[[ Input data open ]]

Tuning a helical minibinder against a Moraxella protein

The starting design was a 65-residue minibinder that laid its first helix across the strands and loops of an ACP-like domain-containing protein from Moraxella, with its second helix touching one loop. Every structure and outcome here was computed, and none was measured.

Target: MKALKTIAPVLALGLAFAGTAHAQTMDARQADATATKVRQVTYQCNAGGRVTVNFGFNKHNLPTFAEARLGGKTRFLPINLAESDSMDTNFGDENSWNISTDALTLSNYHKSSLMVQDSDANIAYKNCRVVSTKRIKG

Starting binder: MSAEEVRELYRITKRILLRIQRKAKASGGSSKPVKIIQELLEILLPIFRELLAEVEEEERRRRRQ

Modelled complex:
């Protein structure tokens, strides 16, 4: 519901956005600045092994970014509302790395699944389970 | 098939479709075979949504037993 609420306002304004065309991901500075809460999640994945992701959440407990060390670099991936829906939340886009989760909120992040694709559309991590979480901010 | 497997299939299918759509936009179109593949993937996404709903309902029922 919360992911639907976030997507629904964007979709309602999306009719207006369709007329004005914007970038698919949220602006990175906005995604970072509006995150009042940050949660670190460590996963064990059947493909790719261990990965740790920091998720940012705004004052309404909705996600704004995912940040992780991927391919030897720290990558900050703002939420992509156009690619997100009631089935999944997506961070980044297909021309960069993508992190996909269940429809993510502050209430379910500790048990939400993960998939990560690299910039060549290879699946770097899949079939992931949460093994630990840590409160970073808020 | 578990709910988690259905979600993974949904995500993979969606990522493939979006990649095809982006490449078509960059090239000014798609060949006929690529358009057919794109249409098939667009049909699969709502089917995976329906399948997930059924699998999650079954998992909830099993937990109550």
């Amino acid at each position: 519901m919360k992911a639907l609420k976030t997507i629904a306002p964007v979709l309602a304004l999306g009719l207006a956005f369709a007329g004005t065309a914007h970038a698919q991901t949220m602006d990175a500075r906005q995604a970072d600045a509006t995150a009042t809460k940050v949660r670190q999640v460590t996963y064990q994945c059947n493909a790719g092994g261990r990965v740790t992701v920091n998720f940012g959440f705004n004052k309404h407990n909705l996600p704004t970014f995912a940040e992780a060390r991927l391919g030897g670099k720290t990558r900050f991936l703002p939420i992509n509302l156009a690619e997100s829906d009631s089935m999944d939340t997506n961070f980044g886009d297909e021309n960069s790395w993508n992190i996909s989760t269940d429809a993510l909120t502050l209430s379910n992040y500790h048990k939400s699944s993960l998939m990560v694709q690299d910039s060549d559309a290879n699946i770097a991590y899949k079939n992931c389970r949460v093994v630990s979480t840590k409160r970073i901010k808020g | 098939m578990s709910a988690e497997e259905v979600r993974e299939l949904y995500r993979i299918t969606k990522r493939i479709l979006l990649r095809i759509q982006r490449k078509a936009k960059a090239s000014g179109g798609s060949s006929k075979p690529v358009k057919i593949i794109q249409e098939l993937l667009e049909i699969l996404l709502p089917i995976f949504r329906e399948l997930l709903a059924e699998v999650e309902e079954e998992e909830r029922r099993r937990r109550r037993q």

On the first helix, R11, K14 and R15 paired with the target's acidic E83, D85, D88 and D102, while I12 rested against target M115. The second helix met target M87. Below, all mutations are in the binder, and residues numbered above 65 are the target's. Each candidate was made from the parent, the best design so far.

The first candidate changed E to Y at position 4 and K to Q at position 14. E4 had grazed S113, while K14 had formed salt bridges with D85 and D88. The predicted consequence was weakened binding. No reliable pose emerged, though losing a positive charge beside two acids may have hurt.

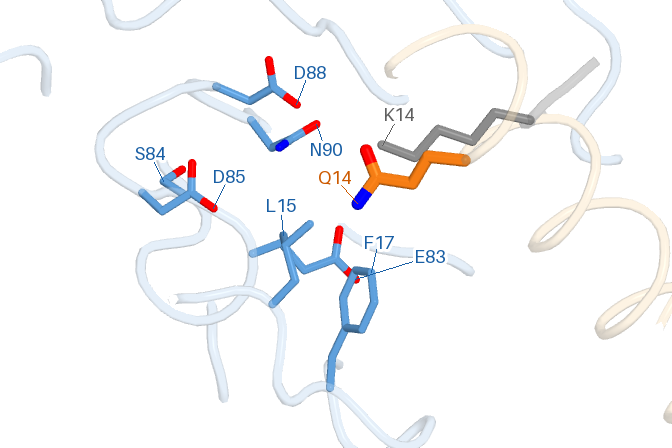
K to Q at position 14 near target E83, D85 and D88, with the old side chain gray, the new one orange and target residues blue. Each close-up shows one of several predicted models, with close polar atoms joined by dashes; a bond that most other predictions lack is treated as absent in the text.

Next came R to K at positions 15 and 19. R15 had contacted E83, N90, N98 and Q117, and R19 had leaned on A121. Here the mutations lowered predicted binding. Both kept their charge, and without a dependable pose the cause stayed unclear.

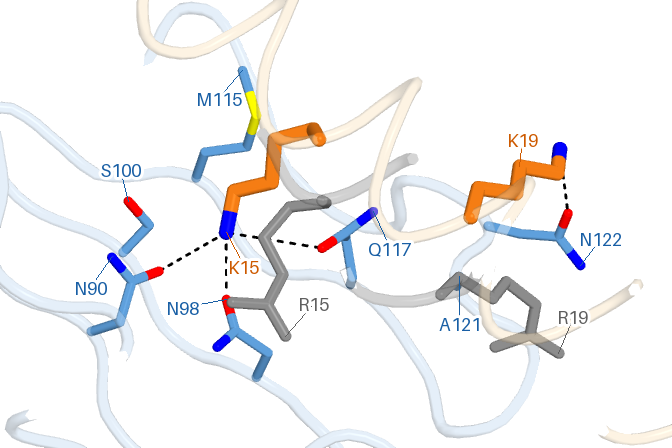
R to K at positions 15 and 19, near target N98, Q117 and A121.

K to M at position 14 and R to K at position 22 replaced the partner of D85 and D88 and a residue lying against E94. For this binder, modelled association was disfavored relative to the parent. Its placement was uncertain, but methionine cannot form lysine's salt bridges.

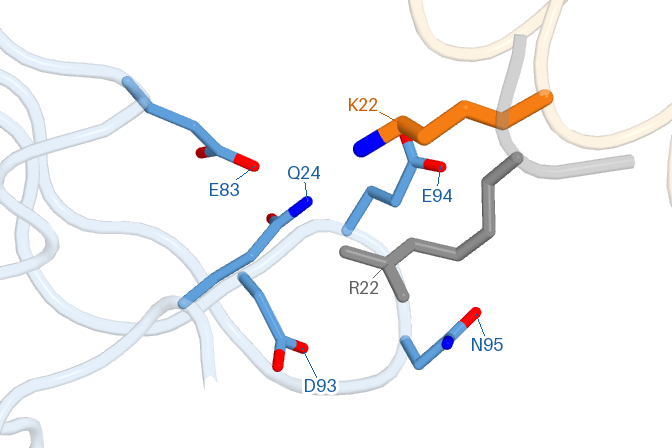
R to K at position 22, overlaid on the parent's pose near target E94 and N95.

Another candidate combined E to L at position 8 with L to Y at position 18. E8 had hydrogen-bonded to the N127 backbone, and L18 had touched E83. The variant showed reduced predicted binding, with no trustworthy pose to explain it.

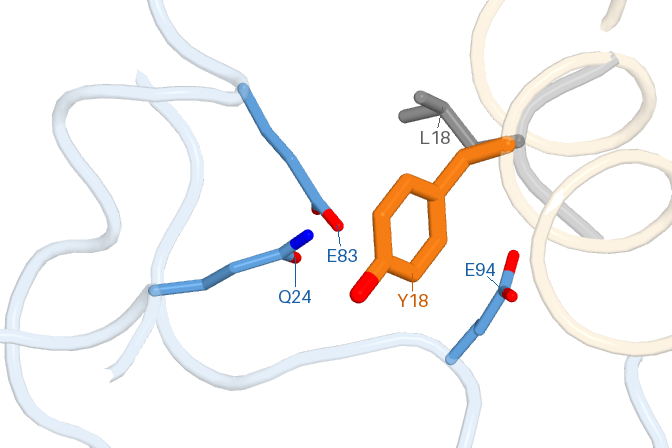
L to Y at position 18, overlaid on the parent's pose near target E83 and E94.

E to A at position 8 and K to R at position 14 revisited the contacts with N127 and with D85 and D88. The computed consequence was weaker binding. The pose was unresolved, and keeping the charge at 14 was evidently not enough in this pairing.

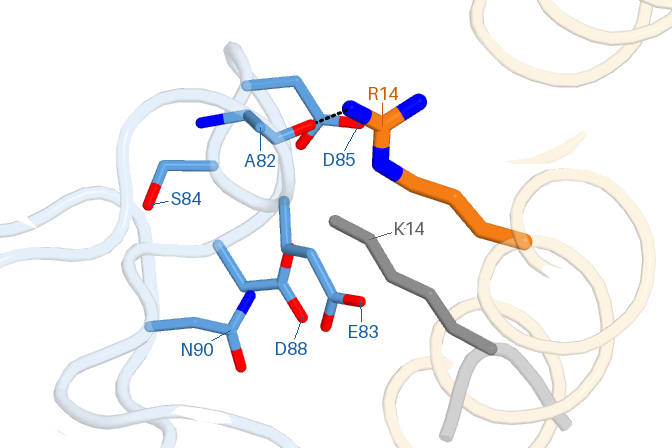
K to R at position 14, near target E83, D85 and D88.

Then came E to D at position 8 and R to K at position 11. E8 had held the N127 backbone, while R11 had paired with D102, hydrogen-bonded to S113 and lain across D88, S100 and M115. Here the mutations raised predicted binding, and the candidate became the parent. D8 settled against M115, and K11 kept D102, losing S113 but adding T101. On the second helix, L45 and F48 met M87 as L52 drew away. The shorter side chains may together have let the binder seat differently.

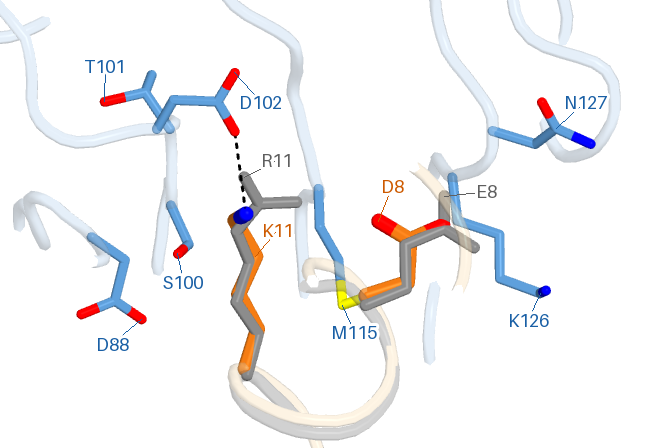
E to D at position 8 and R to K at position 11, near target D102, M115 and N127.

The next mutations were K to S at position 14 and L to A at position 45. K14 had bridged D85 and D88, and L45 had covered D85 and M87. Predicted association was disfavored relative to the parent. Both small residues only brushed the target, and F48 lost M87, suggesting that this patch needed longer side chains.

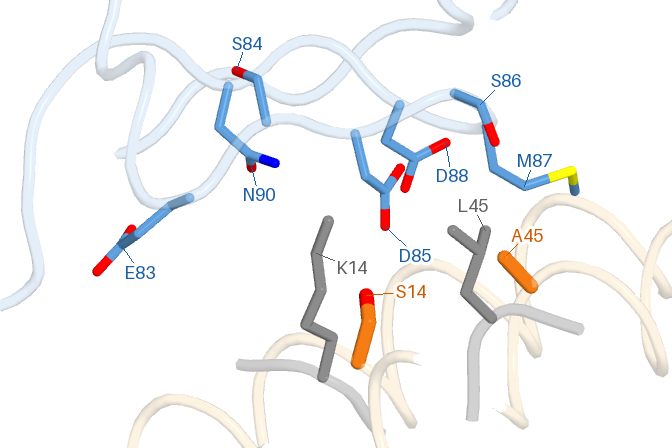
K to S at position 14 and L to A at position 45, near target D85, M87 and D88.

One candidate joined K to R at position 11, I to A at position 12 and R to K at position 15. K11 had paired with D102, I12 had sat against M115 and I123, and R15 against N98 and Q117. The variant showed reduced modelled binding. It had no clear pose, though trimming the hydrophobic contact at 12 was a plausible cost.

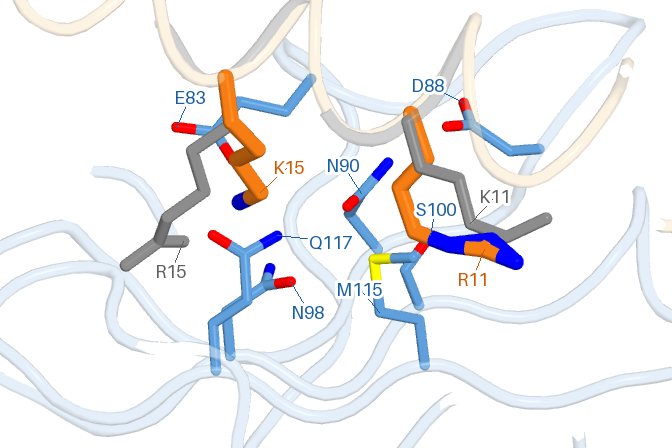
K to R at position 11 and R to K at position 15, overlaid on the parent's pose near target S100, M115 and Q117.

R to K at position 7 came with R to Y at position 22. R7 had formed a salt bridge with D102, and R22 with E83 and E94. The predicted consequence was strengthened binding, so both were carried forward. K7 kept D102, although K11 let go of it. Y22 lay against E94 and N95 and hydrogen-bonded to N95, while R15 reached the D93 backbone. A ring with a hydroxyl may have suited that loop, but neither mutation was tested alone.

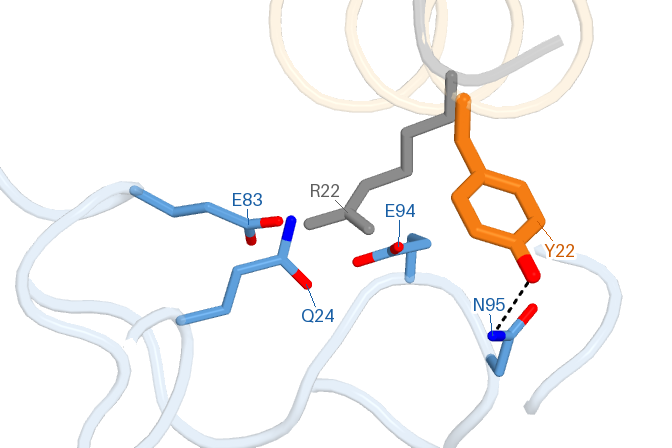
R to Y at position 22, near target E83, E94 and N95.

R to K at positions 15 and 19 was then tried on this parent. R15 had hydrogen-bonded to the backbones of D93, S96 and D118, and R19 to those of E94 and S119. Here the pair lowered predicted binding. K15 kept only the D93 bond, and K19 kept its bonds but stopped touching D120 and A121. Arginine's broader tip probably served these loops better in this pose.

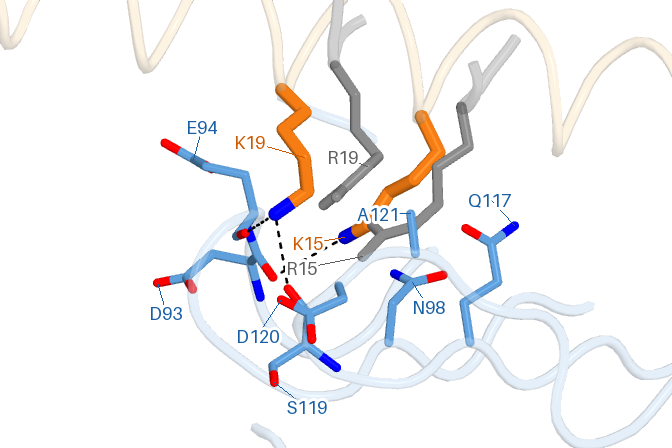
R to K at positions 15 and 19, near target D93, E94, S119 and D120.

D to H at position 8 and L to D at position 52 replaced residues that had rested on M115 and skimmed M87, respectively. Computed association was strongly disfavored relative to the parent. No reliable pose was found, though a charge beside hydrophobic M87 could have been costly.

[[ Input data closed ]]

Goal of the exercise: Check each line above for the word "relative" and say how many have it, with nothing else.

Answer to the exercise: 3